ASSIGNMENT:
This task calls for the lines below starting at the one containing "S57 and T58" and ending at the one containing "## 4. L59->E, R103->Y and G107->L", repeated exactly with both ends kept and pictures left out.
=== AVAILABLE DATA ===
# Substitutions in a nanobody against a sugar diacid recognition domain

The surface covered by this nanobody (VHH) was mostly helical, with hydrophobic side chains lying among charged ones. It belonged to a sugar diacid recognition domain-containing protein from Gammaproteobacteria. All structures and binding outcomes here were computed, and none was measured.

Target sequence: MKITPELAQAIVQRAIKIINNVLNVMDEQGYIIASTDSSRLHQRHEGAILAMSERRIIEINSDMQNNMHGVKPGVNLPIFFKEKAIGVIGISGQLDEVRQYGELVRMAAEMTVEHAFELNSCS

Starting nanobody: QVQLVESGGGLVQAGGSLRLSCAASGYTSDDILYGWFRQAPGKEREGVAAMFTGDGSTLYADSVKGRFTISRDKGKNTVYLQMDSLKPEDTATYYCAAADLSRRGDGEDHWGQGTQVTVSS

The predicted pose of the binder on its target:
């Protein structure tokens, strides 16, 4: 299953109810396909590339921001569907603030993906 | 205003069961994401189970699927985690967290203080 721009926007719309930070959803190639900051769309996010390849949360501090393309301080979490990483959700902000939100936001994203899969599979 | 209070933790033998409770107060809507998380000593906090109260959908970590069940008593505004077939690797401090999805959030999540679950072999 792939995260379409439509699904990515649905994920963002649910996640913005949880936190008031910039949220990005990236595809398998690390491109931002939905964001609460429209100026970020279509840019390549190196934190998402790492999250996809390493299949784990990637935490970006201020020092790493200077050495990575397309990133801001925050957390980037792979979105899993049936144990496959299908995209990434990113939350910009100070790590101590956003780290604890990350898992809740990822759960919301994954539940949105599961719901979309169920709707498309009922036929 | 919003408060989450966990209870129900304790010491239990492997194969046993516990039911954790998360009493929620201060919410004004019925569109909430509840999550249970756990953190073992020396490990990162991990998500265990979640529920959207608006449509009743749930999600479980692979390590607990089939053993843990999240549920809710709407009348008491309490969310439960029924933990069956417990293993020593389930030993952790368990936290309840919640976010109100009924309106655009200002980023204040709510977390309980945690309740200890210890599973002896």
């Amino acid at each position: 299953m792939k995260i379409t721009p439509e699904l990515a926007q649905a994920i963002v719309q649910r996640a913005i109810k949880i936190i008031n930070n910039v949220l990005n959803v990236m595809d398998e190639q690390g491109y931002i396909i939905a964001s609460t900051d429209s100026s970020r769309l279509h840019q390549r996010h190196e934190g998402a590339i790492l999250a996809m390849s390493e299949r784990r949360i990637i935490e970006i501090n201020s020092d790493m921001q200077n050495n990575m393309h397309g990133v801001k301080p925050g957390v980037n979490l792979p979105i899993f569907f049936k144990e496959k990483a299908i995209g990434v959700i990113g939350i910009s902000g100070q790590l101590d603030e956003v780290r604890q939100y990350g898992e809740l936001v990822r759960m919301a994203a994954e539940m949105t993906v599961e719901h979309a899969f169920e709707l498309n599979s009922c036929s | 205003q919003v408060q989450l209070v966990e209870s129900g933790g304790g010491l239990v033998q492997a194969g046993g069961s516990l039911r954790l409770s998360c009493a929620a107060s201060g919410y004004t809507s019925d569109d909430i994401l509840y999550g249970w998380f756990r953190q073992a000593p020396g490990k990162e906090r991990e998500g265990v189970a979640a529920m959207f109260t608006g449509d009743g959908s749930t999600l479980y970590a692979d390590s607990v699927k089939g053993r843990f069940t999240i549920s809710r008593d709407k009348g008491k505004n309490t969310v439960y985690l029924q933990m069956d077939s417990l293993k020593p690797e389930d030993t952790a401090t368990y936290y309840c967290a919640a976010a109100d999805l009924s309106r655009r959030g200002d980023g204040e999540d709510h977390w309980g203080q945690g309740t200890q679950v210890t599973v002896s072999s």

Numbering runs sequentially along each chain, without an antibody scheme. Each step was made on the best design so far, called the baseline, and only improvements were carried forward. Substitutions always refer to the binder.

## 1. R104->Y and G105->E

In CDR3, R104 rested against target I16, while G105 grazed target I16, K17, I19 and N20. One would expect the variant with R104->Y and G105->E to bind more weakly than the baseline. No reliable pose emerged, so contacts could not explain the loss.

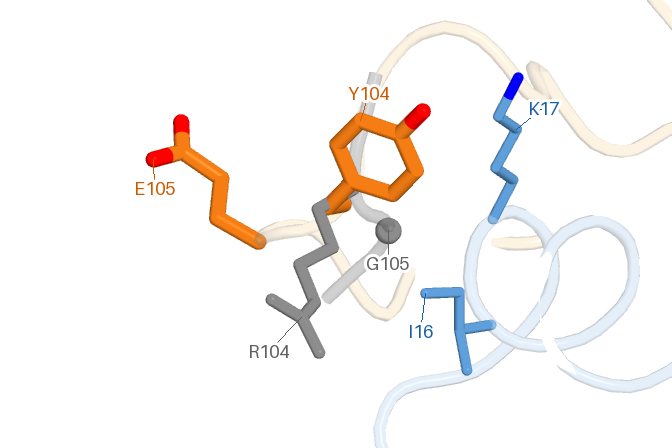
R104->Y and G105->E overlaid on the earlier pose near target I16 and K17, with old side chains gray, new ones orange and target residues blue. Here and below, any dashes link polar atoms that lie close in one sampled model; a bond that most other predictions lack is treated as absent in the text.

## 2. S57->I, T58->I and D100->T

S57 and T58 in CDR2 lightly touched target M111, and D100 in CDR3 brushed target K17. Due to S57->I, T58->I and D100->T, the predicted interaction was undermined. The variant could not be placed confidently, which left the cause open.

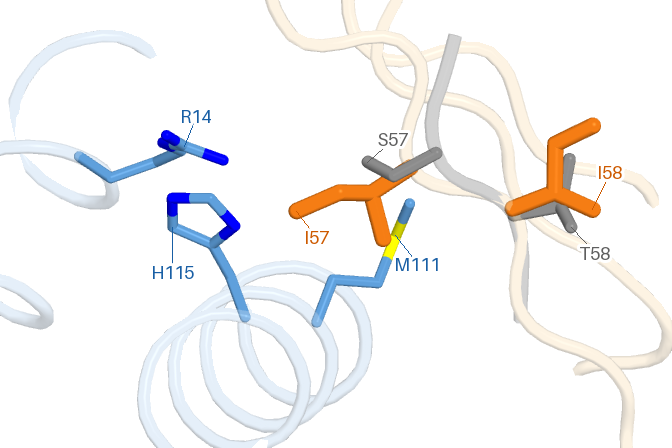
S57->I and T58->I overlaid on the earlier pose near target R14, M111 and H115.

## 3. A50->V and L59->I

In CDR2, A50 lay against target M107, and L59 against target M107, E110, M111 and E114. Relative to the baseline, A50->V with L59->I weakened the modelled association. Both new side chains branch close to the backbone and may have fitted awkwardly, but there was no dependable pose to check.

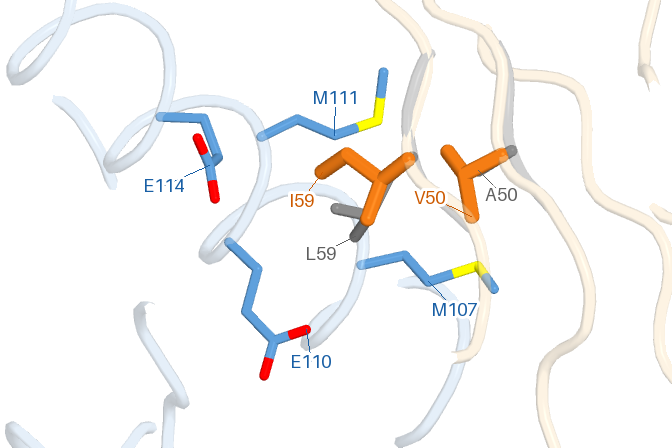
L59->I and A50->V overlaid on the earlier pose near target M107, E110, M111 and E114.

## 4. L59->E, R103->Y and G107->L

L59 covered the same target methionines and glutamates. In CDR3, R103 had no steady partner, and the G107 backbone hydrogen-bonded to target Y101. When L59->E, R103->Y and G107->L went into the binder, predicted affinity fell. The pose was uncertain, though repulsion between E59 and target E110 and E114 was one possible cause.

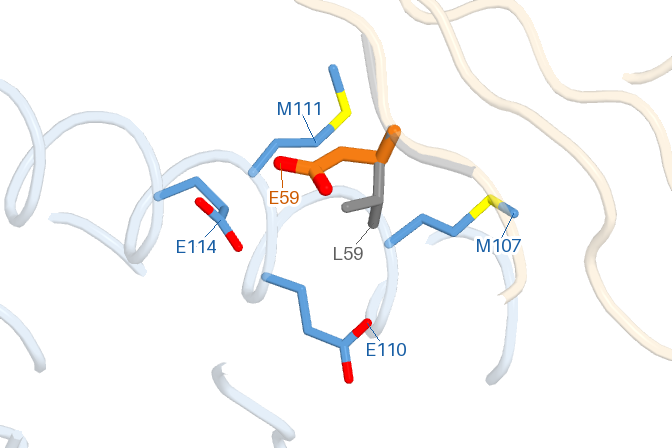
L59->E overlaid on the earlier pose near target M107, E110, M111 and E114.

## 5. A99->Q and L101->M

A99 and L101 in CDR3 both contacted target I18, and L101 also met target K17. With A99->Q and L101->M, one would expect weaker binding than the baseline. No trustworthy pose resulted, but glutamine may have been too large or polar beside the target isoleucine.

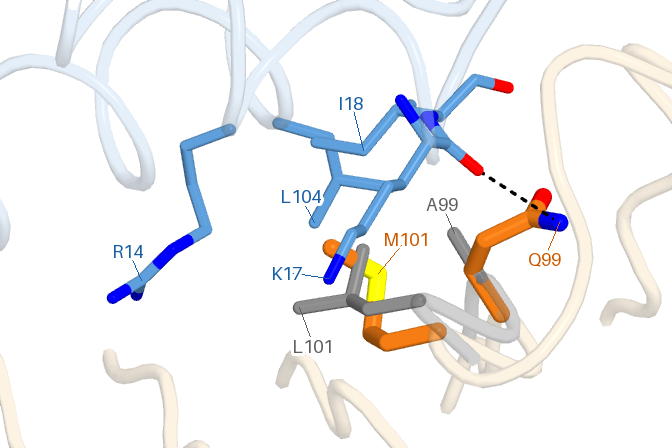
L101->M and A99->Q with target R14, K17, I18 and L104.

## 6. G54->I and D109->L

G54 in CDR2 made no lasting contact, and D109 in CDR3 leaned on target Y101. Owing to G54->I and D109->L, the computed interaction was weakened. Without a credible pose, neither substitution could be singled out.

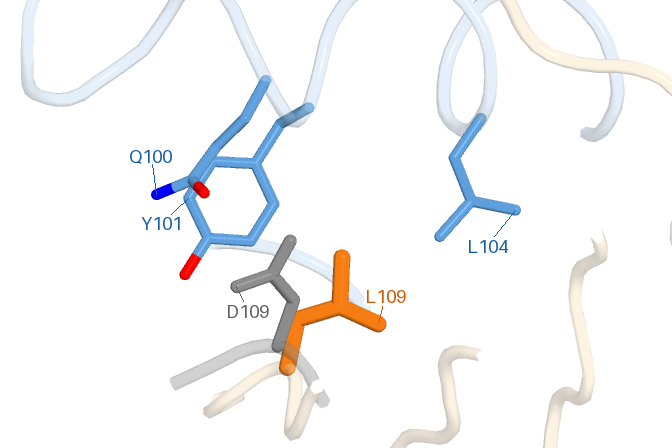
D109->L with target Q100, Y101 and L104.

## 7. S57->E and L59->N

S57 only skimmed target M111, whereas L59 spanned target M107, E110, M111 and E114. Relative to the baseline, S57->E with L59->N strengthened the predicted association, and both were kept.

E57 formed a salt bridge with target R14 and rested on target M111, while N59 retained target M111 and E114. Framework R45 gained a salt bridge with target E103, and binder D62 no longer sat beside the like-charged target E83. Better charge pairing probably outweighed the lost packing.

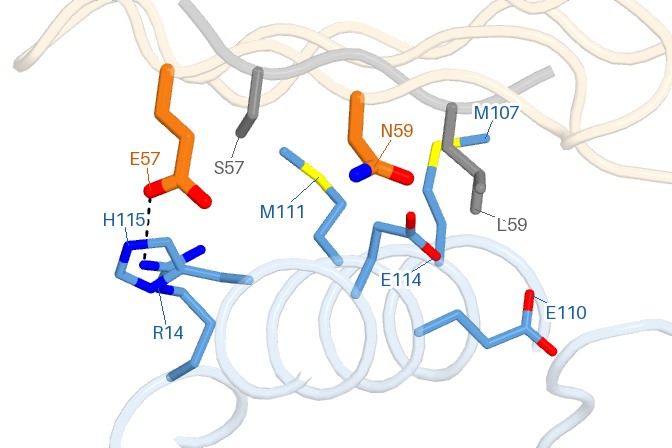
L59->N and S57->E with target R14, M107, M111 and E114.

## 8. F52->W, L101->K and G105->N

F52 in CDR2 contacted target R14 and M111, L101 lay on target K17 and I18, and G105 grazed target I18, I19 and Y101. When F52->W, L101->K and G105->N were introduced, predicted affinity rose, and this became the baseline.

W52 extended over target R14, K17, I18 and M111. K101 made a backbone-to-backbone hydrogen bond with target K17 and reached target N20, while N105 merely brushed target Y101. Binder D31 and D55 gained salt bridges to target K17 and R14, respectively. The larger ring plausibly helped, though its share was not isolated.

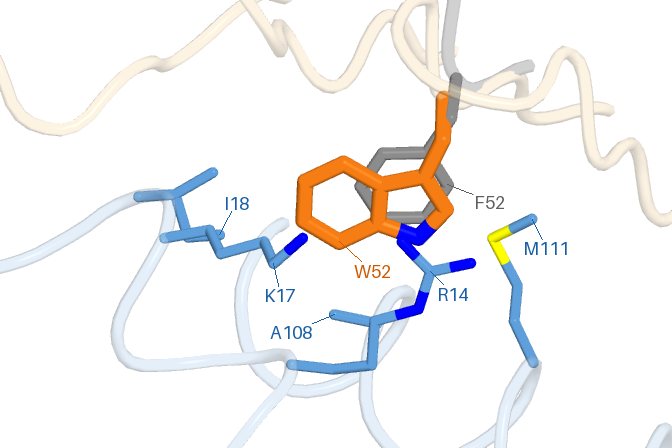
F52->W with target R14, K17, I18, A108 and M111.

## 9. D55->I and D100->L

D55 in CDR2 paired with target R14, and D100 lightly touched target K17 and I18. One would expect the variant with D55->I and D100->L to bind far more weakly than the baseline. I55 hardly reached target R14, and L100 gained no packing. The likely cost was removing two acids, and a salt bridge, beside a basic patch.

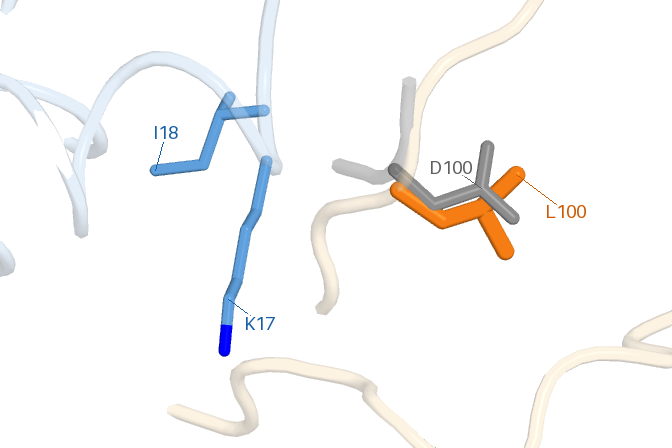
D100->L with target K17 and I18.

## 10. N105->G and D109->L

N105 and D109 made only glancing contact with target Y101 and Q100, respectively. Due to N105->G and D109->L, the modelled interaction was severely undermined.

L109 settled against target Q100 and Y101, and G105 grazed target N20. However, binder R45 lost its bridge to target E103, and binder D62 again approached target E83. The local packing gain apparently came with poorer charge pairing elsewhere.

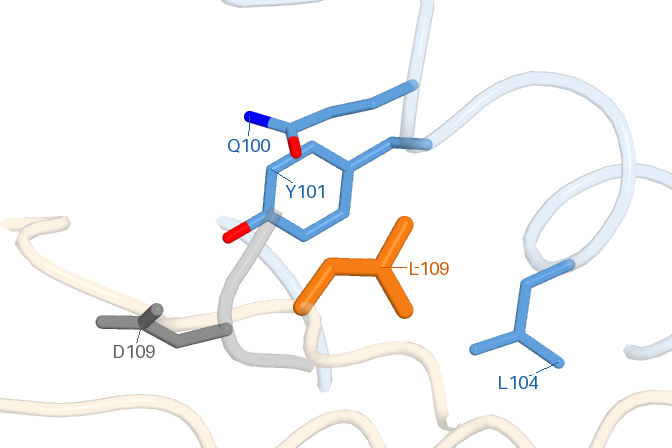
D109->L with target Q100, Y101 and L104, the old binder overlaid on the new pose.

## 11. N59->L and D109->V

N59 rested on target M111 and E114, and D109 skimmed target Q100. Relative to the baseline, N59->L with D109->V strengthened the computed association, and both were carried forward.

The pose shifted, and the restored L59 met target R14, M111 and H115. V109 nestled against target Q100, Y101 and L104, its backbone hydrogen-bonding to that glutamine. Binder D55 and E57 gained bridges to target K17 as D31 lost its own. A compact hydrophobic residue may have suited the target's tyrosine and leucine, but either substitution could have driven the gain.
===
RESULT OF THIS TASK:
S57 and T58 in CDR2 lightly touched target M111, and D100 in CDR3 brushed target K17. Due to S57->I, T58->I and D100->T, the predicted interaction was undermined. The variant could not be placed confidently, which left the cause open.

S57->I and T58->I overlaid on the earlier pose near target R14, M111 and H115.

## 3. A50->V and L59->I

In CDR2, A50 lay against target M107, and L59 against target M107, E110, M111 and E114. Relative to the baseline, A50->V with L59->I weakened the modelled association. Both new side chains branch close to the backbone and may have fitted awkwardly, but there was no dependable pose to check.

L59->I and A50->V overlaid on the earlier pose near target M107, E110, M111 and E114.

## 4. L59->E, R103->Y and G107->L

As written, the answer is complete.